The International Energy Agency estimates that more than 620 million people in sub-Saharan Africa live without electricity. In two-thirds of sub-Saharan African countries, less than 50 per cent of the population has access to power, while the average energy consumption per capita of the region is not enough to continuously power a single 50-watt lightbulb.
Power is routinely cited by large and small businesses as the most significant barrier to their success, adding huge costs to them and their customers.
Poor infrastructure slows foreign direct investment and limits countries in their attempts to diversify their economies away from primary commodity export.
Unreliable or inaccessible power has a cost that goes beyond GDP figures and business growth, impacting on healthcare and education outcomes, which in turn have long-term implications for the future prosperity of individuals and societies.
The cost of addressing the gap in power infrastructure is estimated at $100bn per year – almost 10 per cent of the GDP of the region – an enormous sum, given a slowing outlook for growth across much of Africa, and a persistently complex global environment for investors.
Infrastructure investments are typically long-term and capital intensive – many take years to design, finance and build – but the need in Africa is growing.
The population dynamics of the continent, particularly in countries south of the Sahara, have inspired many research reports promising a ‘demographic dividend’.
A huge, young and increasingly well educated workforce should drive African economies’ progress, but the speed at which it is expanding risks outpacing countries’ capacity to build infrastructure.

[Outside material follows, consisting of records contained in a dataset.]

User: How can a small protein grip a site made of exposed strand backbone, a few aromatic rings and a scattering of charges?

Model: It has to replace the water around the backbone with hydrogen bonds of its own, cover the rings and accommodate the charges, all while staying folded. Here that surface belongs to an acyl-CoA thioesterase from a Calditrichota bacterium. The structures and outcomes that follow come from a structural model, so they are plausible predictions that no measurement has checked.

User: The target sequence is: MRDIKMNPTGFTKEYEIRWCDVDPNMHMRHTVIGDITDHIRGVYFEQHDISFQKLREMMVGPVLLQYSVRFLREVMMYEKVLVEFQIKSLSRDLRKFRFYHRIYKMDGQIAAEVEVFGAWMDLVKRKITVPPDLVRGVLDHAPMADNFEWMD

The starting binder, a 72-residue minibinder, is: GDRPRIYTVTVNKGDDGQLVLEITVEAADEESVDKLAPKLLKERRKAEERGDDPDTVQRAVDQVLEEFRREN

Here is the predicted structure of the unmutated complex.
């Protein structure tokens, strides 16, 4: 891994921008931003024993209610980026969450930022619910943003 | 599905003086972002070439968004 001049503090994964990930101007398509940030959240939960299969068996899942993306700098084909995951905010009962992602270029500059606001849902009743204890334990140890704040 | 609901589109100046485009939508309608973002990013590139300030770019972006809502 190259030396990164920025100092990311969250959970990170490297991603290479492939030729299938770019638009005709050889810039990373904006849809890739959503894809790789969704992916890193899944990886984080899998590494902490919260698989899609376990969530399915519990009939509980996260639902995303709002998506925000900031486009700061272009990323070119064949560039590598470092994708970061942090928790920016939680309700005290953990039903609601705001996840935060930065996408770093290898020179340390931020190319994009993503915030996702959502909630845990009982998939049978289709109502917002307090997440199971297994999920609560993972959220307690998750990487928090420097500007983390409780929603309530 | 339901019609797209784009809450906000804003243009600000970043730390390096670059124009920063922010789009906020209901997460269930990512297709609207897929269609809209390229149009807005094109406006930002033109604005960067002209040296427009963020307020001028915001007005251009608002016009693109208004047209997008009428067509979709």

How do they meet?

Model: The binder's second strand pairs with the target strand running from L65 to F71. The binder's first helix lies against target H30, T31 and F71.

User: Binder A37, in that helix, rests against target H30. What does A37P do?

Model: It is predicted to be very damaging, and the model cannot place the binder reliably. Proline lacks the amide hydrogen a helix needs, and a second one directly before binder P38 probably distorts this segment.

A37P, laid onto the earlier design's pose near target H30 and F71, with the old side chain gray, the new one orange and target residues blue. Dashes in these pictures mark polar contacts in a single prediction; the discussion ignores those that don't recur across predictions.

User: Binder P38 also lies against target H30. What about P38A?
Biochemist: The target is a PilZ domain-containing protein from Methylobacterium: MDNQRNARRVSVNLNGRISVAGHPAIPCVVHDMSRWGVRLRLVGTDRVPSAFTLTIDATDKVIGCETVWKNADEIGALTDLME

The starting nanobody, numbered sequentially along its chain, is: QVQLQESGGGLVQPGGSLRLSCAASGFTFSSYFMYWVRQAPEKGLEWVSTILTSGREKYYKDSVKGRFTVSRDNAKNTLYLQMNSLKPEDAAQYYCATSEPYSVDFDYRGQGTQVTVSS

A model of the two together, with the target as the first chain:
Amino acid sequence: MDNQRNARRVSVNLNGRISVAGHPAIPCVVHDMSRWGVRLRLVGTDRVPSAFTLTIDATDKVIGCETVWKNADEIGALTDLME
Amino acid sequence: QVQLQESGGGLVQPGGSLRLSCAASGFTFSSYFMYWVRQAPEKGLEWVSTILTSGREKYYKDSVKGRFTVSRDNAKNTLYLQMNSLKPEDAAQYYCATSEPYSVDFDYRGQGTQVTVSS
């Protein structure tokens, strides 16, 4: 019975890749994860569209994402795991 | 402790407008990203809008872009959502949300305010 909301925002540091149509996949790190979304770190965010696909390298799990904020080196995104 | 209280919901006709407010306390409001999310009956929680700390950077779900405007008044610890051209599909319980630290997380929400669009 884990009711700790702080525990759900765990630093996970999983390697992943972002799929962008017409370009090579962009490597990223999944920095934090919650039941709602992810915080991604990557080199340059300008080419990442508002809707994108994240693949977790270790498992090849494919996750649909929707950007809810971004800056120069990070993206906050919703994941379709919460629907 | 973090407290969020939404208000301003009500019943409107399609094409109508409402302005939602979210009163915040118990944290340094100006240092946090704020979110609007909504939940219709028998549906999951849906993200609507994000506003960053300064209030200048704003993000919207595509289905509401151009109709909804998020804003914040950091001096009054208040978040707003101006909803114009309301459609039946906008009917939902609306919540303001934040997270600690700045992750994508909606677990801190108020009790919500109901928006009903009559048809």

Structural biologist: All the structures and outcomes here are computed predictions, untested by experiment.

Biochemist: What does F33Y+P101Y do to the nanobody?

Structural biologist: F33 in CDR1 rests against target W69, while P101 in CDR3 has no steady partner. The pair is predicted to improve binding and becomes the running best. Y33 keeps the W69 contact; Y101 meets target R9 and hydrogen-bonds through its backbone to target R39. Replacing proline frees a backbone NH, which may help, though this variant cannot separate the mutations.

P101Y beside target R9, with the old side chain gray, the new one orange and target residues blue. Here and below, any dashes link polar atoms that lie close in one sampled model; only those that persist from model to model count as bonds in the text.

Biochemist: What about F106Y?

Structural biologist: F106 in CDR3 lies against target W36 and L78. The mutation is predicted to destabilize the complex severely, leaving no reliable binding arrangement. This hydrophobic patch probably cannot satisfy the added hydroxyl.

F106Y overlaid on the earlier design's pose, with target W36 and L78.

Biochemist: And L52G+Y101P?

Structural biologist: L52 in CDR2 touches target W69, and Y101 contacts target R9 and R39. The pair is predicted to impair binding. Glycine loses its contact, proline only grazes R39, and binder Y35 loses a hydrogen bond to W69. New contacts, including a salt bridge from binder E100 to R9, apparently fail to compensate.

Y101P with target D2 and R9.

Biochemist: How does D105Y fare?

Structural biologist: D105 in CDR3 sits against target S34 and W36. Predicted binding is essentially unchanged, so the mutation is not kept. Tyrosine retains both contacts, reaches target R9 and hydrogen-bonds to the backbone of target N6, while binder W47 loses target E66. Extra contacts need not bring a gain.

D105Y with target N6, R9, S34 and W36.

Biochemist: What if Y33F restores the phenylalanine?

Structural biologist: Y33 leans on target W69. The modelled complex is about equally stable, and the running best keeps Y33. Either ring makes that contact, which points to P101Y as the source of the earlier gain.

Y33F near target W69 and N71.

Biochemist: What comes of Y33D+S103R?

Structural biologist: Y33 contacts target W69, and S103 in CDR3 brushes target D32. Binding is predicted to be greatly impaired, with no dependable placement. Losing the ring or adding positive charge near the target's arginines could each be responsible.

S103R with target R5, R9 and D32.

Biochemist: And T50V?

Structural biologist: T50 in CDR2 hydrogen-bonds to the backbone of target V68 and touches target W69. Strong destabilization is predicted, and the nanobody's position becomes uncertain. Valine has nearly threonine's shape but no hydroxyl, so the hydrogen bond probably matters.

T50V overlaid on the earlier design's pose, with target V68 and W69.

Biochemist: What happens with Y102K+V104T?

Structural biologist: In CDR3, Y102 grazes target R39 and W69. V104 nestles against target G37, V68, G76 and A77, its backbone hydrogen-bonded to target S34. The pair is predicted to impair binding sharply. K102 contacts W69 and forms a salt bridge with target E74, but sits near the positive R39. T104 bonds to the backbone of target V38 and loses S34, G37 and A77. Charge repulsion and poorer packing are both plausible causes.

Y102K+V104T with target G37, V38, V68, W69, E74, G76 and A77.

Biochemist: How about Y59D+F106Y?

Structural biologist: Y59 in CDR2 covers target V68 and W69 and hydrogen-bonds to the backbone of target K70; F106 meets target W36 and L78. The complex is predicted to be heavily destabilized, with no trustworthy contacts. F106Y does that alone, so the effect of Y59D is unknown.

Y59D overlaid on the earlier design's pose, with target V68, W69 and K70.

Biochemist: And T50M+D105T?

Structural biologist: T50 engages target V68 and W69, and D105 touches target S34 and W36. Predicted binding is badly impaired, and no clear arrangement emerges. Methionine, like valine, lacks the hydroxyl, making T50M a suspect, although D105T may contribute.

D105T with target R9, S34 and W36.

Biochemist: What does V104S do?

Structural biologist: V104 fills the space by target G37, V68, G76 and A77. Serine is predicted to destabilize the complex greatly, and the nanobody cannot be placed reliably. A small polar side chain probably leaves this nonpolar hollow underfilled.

The IEA predicts that, while 950 million people will gain access to electricity in Africa between 2014 and 2040, demographic expansion will mean that 75 per cent of the population will still be without power.
A step-change in investment into electricity generation, distribution and efficiency is needed over the next quarter of a century to unlock the potential of Africa’s demographic boom.
Africa holds some of the most exciting markets for investment in the world, and its growing and increasingly wealthy population offers enormous potential for developers who can overcome the perceptions of risk.
Conversations with investors, development professionals and industrial and individual consumers of electricity in Africa suggest that a complex but achievable mix of regulatory reforms, resource management and regional cooperation could create the environment to attract that investment and ensure that it is catalytic to the development of African societies.